Хравнхильд невольно приложила руку к груди. Ее пронзила, будто молния, мысль: он не бредит. О чем-то подобном она слышала, и в таком месте, где не стали бы лгать – в усадьбе Тюлений Камень, где живет госпожа Алов, ее покровительница. Это было давно – пять или шесть лет назад, а разговоры о сражениях на морях Хравнхильд волновали мало, пока ей удавалось успешно делать свое дело и получать за это щедрую награду от госпожи Алов.
И человек, лежащий перед ней, был живым – или полуживым – доказательством ее чародейной мощи. Хравнхильд стиснула кулаки, стараясь не выдать свое потрясение. Как хорошо, что он не знает о тесной связи между нею и Эйриком! Почти никто об этом не знает, и в этой тайне – залог ее безопасности. И тем не менее Хравнхильд не могла унять дрожи: как будто соприкоснулись две тучи, начиненные каждая своим огнем. Вспомнилась лиловая молния, виденная в тот вечер, когда явился Свидрир. Так вот за кем гнался Тор… А она приютила его у себя под крышей…
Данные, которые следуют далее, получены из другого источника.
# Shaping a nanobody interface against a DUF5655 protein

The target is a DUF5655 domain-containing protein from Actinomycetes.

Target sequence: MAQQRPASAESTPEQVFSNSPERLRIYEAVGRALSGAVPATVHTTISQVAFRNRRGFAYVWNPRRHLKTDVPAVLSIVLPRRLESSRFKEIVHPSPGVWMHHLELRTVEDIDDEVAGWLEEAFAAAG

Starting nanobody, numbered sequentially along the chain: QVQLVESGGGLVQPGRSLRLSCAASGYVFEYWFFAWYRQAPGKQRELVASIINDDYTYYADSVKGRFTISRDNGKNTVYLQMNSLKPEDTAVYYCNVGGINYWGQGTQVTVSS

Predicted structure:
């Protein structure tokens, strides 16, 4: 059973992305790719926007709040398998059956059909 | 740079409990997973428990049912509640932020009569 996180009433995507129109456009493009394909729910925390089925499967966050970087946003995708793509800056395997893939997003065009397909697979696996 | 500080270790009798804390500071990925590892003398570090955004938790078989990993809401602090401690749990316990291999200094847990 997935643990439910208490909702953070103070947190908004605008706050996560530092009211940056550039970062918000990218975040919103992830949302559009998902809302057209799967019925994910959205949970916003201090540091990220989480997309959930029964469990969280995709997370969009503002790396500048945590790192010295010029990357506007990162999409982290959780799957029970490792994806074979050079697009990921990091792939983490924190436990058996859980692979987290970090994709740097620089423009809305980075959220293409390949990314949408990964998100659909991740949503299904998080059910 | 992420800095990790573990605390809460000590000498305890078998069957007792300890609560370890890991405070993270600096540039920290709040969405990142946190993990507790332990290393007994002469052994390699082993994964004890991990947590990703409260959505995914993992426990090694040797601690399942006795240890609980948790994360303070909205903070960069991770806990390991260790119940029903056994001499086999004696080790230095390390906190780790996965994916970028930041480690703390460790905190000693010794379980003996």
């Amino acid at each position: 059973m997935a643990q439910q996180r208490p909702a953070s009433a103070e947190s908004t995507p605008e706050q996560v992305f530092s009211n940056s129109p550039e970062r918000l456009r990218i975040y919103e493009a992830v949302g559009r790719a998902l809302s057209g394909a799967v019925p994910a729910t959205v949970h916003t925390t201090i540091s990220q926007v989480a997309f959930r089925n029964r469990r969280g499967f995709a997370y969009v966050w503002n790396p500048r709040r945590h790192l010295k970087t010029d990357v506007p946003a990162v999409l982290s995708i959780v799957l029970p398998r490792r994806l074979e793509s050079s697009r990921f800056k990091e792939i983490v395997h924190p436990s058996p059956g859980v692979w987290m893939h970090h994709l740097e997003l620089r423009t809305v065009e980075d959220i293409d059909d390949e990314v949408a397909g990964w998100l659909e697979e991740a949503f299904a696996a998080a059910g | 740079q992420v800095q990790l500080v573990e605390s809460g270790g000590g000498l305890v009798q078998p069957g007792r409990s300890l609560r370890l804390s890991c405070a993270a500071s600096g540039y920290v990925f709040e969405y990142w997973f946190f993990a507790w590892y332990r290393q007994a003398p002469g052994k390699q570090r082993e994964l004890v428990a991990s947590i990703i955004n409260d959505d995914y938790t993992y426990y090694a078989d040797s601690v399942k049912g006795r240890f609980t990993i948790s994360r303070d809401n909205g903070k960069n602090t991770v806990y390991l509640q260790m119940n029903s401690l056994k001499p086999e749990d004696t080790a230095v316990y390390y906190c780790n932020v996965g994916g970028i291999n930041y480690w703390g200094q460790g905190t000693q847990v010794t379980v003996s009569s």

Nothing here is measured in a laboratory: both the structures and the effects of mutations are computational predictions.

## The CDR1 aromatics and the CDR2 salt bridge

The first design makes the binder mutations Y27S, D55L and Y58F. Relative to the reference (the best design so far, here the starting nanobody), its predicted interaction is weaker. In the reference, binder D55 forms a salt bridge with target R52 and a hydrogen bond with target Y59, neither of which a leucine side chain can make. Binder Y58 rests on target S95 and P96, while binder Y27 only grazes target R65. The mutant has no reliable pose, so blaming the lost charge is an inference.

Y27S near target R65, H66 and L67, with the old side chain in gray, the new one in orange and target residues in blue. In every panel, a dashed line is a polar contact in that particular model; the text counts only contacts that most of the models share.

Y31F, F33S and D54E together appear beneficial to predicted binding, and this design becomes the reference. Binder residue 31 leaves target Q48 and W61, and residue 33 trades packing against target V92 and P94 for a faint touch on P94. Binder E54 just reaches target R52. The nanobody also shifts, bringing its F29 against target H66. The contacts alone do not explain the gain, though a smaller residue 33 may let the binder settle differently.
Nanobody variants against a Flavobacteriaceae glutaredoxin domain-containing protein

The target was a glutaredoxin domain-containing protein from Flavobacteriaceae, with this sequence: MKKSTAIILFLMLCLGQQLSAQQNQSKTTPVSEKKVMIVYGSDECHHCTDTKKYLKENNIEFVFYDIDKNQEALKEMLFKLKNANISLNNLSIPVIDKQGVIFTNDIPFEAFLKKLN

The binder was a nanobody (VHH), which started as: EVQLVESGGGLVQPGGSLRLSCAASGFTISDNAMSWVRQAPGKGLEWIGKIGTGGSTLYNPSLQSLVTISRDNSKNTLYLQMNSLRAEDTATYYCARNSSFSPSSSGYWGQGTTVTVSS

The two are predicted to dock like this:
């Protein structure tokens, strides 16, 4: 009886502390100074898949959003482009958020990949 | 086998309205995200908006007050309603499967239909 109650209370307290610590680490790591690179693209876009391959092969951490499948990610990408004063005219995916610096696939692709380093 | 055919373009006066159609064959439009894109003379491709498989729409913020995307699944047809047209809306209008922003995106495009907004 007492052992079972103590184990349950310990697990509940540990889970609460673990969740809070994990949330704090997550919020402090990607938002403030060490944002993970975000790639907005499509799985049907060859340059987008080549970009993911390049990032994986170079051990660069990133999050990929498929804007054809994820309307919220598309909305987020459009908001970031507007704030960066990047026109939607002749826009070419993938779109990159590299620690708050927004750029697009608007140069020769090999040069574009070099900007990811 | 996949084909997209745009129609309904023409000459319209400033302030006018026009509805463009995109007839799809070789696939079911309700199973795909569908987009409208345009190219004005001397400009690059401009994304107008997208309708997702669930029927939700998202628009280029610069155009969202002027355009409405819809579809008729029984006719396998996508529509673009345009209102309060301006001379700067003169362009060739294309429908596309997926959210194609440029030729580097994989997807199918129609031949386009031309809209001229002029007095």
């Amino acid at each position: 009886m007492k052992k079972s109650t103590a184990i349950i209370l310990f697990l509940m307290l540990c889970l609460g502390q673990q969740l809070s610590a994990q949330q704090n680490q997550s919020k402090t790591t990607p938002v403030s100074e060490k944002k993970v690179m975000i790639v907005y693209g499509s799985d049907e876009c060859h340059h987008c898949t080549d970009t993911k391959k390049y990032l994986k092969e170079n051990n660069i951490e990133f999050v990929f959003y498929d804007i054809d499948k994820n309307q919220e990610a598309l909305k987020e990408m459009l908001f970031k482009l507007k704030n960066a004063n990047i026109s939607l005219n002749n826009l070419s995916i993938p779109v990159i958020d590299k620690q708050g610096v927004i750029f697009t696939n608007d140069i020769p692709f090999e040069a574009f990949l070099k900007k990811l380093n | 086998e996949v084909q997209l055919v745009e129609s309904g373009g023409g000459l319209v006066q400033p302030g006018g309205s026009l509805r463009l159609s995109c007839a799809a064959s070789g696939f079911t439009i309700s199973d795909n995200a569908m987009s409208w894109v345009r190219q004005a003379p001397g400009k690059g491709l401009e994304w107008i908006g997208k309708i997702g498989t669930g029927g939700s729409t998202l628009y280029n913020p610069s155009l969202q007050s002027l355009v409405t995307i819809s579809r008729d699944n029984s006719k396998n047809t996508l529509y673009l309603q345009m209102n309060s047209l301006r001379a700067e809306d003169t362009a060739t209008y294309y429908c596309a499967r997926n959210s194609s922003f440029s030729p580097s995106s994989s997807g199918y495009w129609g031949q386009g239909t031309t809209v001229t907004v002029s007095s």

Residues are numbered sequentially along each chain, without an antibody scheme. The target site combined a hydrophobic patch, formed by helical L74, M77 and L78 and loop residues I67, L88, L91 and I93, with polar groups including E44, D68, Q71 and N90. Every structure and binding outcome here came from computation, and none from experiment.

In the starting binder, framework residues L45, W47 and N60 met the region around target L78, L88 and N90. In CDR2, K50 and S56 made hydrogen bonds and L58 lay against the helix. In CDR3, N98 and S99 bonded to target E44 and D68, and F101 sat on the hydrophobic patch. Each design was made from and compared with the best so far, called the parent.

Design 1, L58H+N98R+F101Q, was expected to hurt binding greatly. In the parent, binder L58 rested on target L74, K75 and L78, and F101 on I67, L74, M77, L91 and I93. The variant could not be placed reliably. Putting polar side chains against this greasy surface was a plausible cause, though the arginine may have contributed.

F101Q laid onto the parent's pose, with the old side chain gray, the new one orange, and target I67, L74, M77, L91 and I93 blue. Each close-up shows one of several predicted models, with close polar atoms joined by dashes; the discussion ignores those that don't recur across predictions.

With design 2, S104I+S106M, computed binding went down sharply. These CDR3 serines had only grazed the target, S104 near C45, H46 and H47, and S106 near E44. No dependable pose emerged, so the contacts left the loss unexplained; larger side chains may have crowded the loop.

– Нас уцелело трое, – продолжал между тем Свидрир, так тихо, что Хравнхильд приходилось наклоняться к его лицу. Ноздрей ее касался запах лихорадочного пота, и ей казалось, она слушает хриплый шепот из-под земли. – Я, Аслак и… еще один. Мы унесли рог Фрейра и еще кое-что. Он лежал в таком резном ларце, с оковкой из меди и бронзы. Был замок, а запирал его особый ключ… Мы поделили – ключ взял Аслак, а ларец я. За мной следили… Сигтрюгг что-то унюхал… хотел сам добраться до наших сокровищ. И я… на гостином дворе был тот человек, Ульвар. Мы играли в кости. Я поставил ларец, а он – свой товар. Я проиграл и отдал ему ларец. Взял слово, что он вернет, когда я привезу сотню. И никому не покажет.